- _Work to be completed_: Copy down the listing below exactly. Do not include pictures.

- _Data listing_:
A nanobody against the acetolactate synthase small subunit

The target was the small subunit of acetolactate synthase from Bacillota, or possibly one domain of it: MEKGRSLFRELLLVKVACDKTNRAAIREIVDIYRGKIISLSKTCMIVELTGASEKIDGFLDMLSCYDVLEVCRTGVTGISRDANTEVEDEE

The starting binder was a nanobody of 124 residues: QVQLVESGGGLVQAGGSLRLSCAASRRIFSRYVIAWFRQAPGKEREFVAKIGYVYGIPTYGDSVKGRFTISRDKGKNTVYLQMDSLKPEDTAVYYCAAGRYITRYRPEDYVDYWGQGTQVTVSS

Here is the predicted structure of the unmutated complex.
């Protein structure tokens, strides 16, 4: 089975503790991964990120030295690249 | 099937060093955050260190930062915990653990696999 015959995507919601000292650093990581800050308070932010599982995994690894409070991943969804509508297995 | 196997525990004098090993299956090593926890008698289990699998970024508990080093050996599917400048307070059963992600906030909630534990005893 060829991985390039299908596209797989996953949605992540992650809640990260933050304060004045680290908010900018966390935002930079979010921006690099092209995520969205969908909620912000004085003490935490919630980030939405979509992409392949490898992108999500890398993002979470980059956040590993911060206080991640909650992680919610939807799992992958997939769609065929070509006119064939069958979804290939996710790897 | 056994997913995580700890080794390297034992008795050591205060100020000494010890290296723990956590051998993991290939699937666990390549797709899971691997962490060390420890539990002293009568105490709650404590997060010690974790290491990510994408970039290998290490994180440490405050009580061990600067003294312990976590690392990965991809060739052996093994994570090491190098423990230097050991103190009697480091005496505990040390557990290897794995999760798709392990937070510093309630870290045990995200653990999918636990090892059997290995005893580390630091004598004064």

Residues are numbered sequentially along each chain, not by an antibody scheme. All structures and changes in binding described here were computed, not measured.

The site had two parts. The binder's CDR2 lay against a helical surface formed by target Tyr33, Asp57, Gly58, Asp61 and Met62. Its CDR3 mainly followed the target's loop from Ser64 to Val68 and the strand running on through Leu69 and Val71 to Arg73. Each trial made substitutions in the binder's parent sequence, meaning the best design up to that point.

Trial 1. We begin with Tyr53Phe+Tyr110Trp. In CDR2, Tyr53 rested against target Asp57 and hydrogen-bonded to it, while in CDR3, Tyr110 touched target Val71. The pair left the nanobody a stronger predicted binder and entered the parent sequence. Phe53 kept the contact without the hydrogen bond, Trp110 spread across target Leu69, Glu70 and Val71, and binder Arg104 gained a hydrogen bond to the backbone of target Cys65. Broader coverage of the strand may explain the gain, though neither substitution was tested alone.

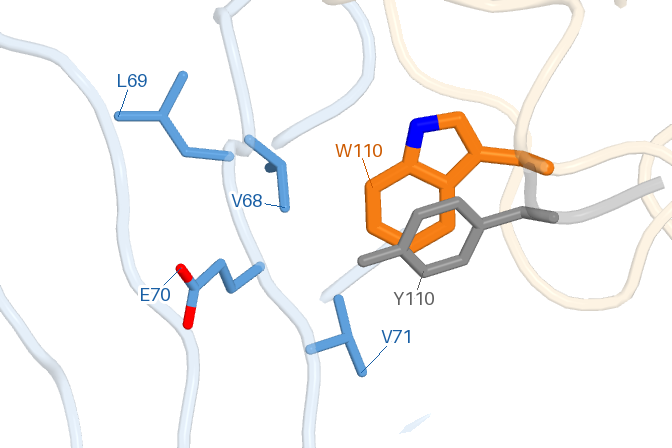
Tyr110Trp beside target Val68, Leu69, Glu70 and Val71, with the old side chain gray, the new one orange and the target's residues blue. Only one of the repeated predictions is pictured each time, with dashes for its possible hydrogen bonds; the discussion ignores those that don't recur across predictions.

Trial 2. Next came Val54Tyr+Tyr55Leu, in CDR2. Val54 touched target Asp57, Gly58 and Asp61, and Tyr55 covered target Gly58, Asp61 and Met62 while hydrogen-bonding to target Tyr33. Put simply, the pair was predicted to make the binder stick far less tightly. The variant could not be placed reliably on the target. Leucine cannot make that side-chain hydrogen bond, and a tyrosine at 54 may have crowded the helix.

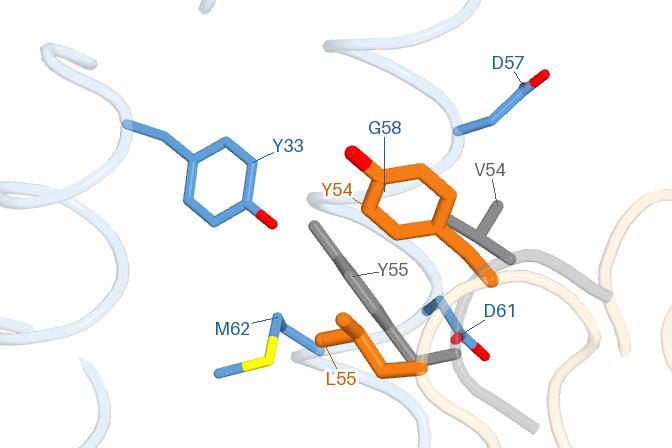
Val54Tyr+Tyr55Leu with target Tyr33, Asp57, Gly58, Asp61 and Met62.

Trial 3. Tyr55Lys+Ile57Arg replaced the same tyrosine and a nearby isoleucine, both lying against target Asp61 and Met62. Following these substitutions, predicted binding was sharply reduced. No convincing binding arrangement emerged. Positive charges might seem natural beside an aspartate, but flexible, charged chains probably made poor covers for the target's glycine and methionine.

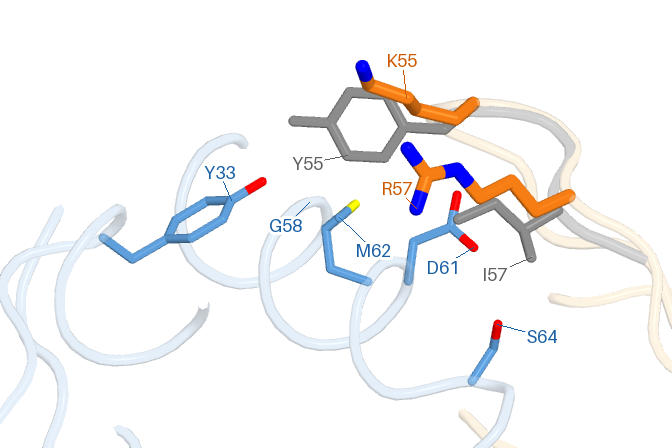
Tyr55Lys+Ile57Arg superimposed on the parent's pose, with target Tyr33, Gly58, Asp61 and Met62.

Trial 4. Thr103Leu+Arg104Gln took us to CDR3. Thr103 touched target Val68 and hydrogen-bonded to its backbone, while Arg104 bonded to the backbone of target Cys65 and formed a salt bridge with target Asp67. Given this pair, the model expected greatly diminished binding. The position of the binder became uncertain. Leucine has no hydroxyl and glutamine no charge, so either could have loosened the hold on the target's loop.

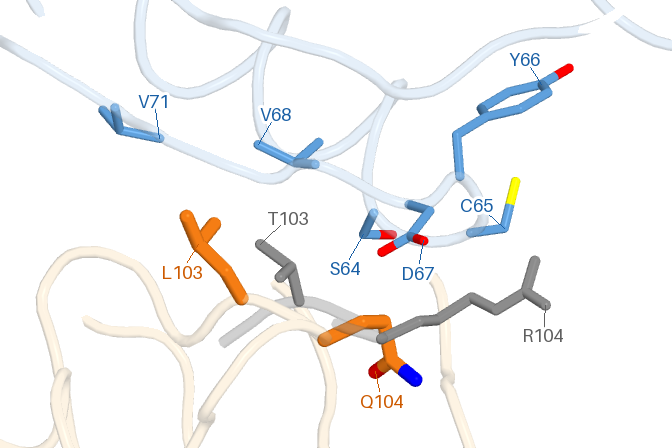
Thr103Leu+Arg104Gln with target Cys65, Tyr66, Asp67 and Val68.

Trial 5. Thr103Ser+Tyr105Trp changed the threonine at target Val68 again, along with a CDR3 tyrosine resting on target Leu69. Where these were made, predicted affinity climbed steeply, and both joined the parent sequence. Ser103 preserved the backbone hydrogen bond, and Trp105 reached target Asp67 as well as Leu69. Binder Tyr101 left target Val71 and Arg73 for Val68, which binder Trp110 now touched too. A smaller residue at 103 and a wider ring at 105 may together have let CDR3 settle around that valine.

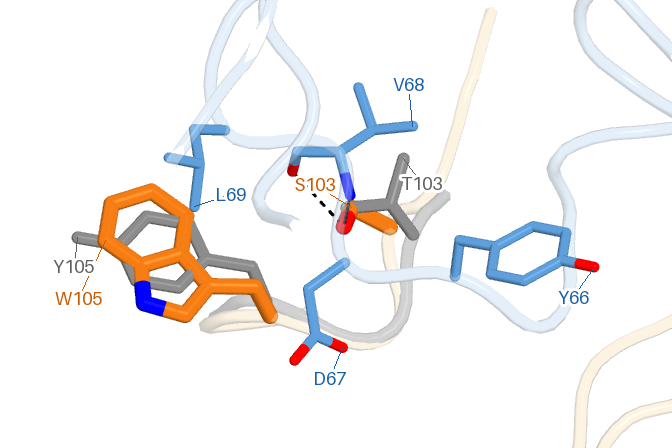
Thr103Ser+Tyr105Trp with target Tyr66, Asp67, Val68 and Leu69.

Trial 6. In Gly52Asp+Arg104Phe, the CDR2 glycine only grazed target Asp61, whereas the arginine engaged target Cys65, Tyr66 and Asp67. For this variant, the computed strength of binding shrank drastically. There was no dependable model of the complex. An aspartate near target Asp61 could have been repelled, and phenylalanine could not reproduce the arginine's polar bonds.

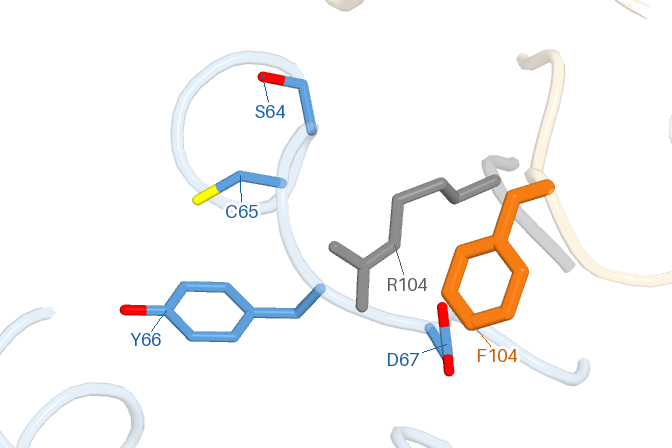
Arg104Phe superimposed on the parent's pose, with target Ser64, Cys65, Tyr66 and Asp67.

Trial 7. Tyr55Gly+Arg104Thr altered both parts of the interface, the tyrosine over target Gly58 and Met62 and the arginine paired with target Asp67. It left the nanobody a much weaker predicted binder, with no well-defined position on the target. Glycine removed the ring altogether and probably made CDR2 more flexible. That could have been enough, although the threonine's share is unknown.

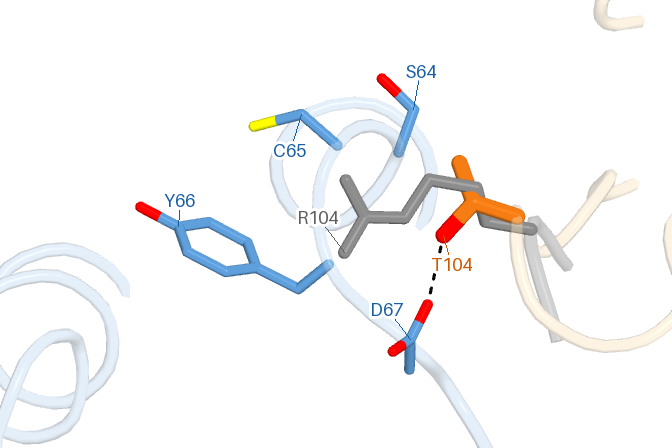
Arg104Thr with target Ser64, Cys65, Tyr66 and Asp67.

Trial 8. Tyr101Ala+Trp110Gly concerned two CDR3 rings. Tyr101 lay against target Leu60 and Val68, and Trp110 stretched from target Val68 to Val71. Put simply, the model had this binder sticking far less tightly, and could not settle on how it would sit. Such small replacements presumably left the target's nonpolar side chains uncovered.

- _Solution to this problem_:
A nanobody against the acetolactate synthase small subunit

The target was the small subunit of acetolactate synthase from Bacillota, or possibly one domain of it: MEKGRSLFRELLLVKVACDKTNRAAIREIVDIYRGKIISLSKTCMIVELTGASEKIDGFLDMLSCYDVLEVCRTGVTGISRDANTEVEDEE

The starting binder was a nanobody of 124 residues: QVQLVESGGGLVQAGGSLRLSCAASRRIFSRYVIAWFRQAPGKEREFVAKIGYVYGIPTYGDSVKGRFTISRDKGKNTVYLQMDSLKPEDTAVYYCAAGRYITRYRPEDYVDYWGQGTQVTVSS

Here is the predicted structure of the unmutated complex.
């Protein structure tokens, strides 16, 4: 089975503790991964990120030295690249 | 099937060093955050260190930062915990653990696999 015959995507919601000292650093990581800050308070932010599982995994690894409070991943969804509508297995 | 196997525990004098090993299956090593926890008698289990699998970024508990080093050996599917400048307070059963992600906030909630534990005893 060829991985390039299908596209797989996953949605992540992650809640990260933050304060004045680290908010900018966390935002930079979010921006690099092209995520969205969908909620912000004085003490935490919630980030939405979509992409392949490898992108999500890398993002979470980059956040590993911060206080991640909650992680919610939807799992992958997939769609065929070509006119064939069958979804290939996710790897 | 056994997913995580700890080794390297034992008795050591205060100020000494010890290296723990956590051998993991290939699937666990390549797709899971691997962490060390420890539990002293009568105490709650404590997060010690974790290491990510994408970039290998290490994180440490405050009580061990600067003294312990976590690392990965991809060739052996093994994570090491190098423990230097050991103190009697480091005496505990040390557990290897794995999760798709392990937070510093309630870290045990995200653990999918636990090892059997290995005893580390630091004598004064």

Residues are numbered sequentially along each chain, not by an antibody scheme. All structures and changes in binding described here were computed, not measured.

The site had two parts. The binder's CDR2 lay against a helical surface formed by target Tyr33, Asp57, Gly58, Asp61 and Met62. Its CDR3 mainly followed the target's loop from Ser64 to Val68 and the strand running on through Leu69 and Val71 to Arg73. Each trial made substitutions in the binder's parent sequence, meaning the best design up to that point.

Trial 1. We begin with Tyr53Phe+Tyr110Trp. In CDR2, Tyr53 rested against target Asp57 and hydrogen-bonded to it, while in CDR3, Tyr110 touched target Val71. The pair left the nanobody a stronger predicted binder and entered the parent sequence. Phe53 kept the contact without the hydrogen bond, Trp110 spread across target Leu69, Glu70 and Val71, and binder Arg104 gained a hydrogen bond to the backbone of target Cys65. Broader coverage of the strand may explain the gain, though neither substitution was tested alone.

Tyr110Trp beside target Val68, Leu69, Glu70 and Val71, with the old side chain gray, the new one orange and the target's residues blue. Only one of the repeated predictions is pictured each time, with dashes for its possible hydrogen bonds; the discussion ignores those that don't recur across predictions.

Trial 2. Next came Val54Tyr+Tyr55Leu, in CDR2. Val54 touched target Asp57, Gly58 and Asp61, and Tyr55 covered target Gly58, Asp61 and Met62 while hydrogen-bonding to target Tyr33. Put simply, the pair was predicted to make the binder stick far less tightly. The variant could not be placed reliably on the target. Leucine cannot make that side-chain hydrogen bond, and a tyrosine at 54 may have crowded the helix.

Val54Tyr+Tyr55Leu with target Tyr33, Asp57, Gly58, Asp61 and Met62.

Trial 3. Tyr55Lys+Ile57Arg replaced the same tyrosine and a nearby isoleucine, both lying against target Asp61 and Met62. Following these substitutions, predicted binding was sharply reduced. No convincing binding arrangement emerged. Positive charges might seem natural beside an aspartate, but flexible, charged chains probably made poor covers for the target's glycine and methionine.

Tyr55Lys+Ile57Arg superimposed on the parent's pose, with target Tyr33, Gly58, Asp61 and Met62.

Trial 4. Thr103Leu+Arg104Gln took us to CDR3. Thr103 touched target Val68 and hydrogen-bonded to its backbone, while Arg104 bonded to the backbone of target Cys65 and formed a salt bridge with target Asp67. Given this pair, the model expected greatly diminished binding. The position of the binder became uncertain. Leucine has no hydroxyl and glutamine no charge, so either could have loosened the hold on the target's loop.

Thr103Leu+Arg104Gln with target Cys65, Tyr66, Asp67 and Val68.

Trial 5. Thr103Ser+Tyr105Trp changed the threonine at target Val68 again, along with a CDR3 tyrosine resting on target Leu69. Where these were made, predicted affinity climbed steeply, and both joined the parent sequence. Ser103 preserved the backbone hydrogen bond, and Trp105 reached target Asp67 as well as Leu69. Binder Tyr101 left target Val71 and Arg73 for Val68, which binder Trp110 now touched too. A smaller residue at 103 and a wider ring at 105 may together have let CDR3 settle around that valine.

Thr103Ser+Tyr105Trp with target Tyr66, Asp67, Val68 and Leu69.

Trial 6. In Gly52Asp+Arg104Phe, the CDR2 glycine only grazed target Asp61, whereas the arginine engaged target Cys65, Tyr66 and Asp67. For this variant, the computed strength of binding shrank drastically. There was no dependable model of the complex. An aspartate near target Asp61 could have been repelled, and phenylalanine could not reproduce the arginine's polar bonds.

Arg104Phe superimposed on the parent's pose, with target Ser64, Cys65, Tyr66 and Asp67.

Trial 7. Tyr55Gly+Arg104Thr altered both parts of the interface, the tyrosine over target Gly58 and Met62 and the arginine paired with target Asp67. It left the nanobody a much weaker predicted binder, with no well-defined position on the target. Glycine removed the ring altogether and probably made CDR2 more flexible. That could have been enough, although the threonine's share is unknown.

Arg104Thr with target Ser64, Cys65, Tyr66 and Asp67.

Trial 8. Tyr101Ala+Trp110Gly concerned two CDR3 rings. Tyr101 lay against target Leu60 and Val68, and Trp110 stretched from target Val68 to Val71. Put simply, the model had this binder sticking far less tightly, and could not settle on how it would sit. Such small replacements presumably left the target's nonpolar side chains uncovered.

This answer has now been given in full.